### Exercise details
Please show every line in the entries below that includes the word "rests".

Items from a data source
☆ ☆ ☆ ☆

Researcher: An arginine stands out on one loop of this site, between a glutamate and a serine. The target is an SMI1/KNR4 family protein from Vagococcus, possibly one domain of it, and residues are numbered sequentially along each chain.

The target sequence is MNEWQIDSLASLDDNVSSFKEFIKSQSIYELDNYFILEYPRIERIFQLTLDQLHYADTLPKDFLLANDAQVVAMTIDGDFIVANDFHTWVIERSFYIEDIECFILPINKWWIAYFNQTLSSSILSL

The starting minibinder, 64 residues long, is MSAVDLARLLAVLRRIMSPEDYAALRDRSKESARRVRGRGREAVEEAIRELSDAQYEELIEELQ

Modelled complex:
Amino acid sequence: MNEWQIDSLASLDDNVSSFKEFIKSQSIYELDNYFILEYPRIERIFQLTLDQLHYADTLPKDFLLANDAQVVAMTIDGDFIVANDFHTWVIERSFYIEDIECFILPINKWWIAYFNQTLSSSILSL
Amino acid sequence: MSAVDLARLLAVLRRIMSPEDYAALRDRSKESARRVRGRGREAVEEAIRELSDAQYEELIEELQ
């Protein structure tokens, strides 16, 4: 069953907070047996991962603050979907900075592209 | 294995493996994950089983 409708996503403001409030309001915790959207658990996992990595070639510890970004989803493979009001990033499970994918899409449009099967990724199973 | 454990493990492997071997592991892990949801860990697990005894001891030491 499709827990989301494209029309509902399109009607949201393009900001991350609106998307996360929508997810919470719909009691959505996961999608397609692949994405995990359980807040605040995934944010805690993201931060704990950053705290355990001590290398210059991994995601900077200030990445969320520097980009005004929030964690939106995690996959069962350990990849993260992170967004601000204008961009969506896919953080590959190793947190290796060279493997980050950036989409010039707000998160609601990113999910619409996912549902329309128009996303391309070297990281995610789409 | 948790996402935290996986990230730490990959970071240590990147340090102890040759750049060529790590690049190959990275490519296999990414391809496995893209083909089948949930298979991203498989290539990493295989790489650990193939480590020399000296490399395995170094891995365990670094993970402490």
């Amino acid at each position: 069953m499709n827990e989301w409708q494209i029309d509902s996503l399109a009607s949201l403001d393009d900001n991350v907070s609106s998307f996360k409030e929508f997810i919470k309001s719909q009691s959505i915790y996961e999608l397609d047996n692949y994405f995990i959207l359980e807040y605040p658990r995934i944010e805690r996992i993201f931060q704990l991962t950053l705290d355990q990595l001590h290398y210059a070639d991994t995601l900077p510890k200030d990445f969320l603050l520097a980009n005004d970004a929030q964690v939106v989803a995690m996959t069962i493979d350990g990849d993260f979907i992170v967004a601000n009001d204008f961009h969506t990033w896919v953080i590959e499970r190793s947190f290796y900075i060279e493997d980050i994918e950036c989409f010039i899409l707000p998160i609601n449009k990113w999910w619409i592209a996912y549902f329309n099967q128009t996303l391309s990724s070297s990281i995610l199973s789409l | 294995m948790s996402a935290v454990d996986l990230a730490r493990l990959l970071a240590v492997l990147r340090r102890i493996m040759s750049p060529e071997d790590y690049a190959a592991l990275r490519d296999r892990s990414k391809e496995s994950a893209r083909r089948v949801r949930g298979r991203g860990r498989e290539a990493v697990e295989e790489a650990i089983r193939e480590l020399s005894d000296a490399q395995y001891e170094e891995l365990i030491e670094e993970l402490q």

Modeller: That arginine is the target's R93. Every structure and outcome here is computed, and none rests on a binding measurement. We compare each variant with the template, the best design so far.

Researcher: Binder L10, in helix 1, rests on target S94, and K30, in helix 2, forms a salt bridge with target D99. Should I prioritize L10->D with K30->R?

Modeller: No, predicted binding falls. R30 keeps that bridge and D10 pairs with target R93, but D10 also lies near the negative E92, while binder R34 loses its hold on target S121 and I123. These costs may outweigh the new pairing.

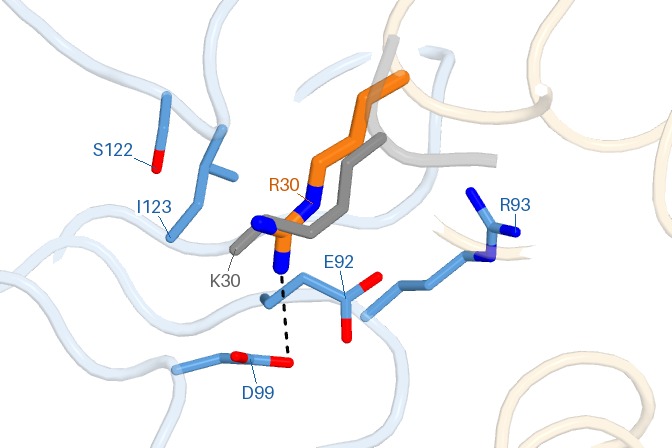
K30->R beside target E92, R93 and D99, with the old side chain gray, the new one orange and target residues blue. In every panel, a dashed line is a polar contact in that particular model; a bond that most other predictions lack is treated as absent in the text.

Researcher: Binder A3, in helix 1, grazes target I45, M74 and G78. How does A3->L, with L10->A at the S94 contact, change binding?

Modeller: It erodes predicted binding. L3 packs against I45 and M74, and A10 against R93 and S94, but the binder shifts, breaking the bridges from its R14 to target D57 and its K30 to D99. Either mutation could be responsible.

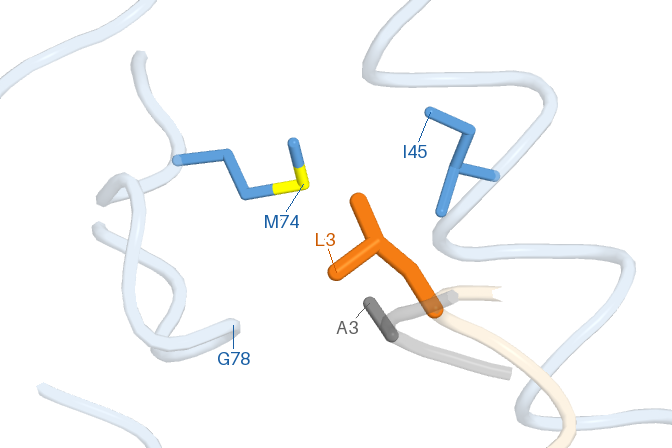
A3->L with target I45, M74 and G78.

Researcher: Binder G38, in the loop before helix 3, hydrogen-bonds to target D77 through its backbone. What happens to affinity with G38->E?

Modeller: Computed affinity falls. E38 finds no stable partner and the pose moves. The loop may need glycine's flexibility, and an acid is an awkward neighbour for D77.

☆ ☆ ☆ ☆

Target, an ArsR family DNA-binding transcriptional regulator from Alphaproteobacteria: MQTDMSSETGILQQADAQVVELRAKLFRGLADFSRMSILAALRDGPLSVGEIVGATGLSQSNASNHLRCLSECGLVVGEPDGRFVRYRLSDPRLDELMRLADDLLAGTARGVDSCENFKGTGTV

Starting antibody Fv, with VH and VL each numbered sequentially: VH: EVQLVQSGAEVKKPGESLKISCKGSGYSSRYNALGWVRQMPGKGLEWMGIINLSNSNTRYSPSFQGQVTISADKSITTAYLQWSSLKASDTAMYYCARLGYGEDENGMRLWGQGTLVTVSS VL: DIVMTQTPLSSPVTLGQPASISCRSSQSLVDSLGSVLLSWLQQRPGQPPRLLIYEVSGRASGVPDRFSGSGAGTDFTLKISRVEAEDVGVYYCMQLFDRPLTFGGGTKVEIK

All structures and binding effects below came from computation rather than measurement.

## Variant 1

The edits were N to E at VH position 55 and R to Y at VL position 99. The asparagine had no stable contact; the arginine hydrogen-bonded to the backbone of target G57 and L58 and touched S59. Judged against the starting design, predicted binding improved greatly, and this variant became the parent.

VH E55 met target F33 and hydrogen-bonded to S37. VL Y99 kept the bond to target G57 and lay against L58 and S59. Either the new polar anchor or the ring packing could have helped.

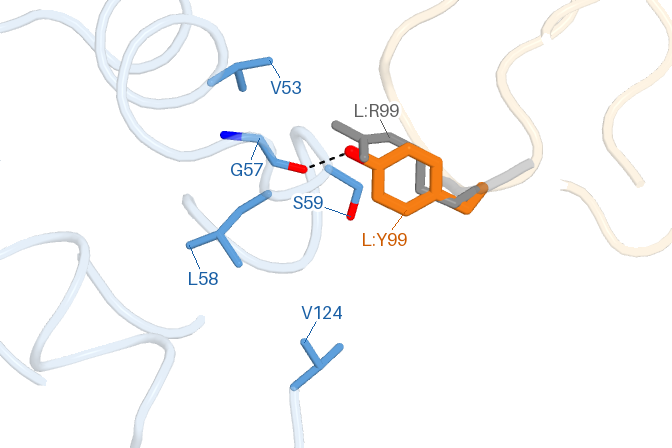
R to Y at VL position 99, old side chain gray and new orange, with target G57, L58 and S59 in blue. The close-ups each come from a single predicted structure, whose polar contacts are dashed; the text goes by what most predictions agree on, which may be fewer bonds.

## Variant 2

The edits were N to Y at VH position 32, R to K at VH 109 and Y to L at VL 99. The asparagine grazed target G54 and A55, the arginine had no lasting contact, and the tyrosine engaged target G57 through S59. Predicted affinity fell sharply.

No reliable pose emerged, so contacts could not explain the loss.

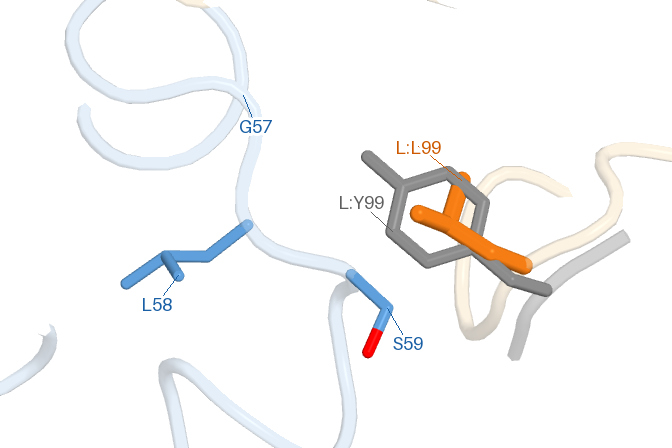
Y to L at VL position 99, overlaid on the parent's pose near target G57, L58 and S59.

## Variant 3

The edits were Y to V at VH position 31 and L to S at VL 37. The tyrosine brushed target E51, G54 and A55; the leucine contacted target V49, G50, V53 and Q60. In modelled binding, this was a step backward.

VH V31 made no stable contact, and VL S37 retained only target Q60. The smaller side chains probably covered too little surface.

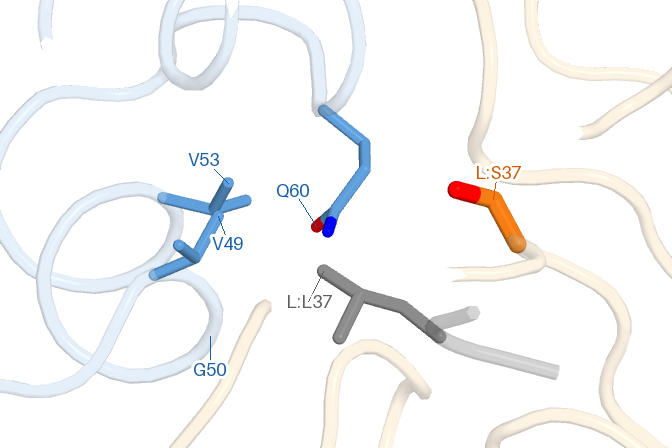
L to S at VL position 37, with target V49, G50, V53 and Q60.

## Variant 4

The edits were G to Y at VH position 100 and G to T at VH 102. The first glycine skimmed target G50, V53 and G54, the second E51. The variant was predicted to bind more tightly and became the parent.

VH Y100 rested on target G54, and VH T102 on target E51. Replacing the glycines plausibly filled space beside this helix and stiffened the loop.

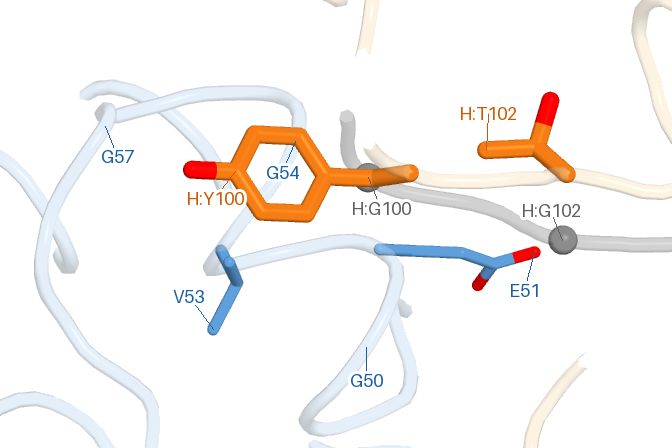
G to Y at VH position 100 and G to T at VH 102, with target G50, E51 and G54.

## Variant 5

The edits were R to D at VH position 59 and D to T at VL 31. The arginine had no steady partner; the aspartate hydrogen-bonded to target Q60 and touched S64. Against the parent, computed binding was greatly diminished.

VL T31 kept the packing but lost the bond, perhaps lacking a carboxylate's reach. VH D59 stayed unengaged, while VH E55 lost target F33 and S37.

☆ ☆ ☆ ☆

### Exercise response
Modeller: That arginine is the target's R93. Every structure and outcome here is computed, and none rests on a binding measurement. We compare each variant with the template, the best design so far.
Researcher: Binder L10, in helix 1, rests on target S94, and K30, in helix 2, forms a salt bridge with target D99. Should I prioritize L10->D with K30->R?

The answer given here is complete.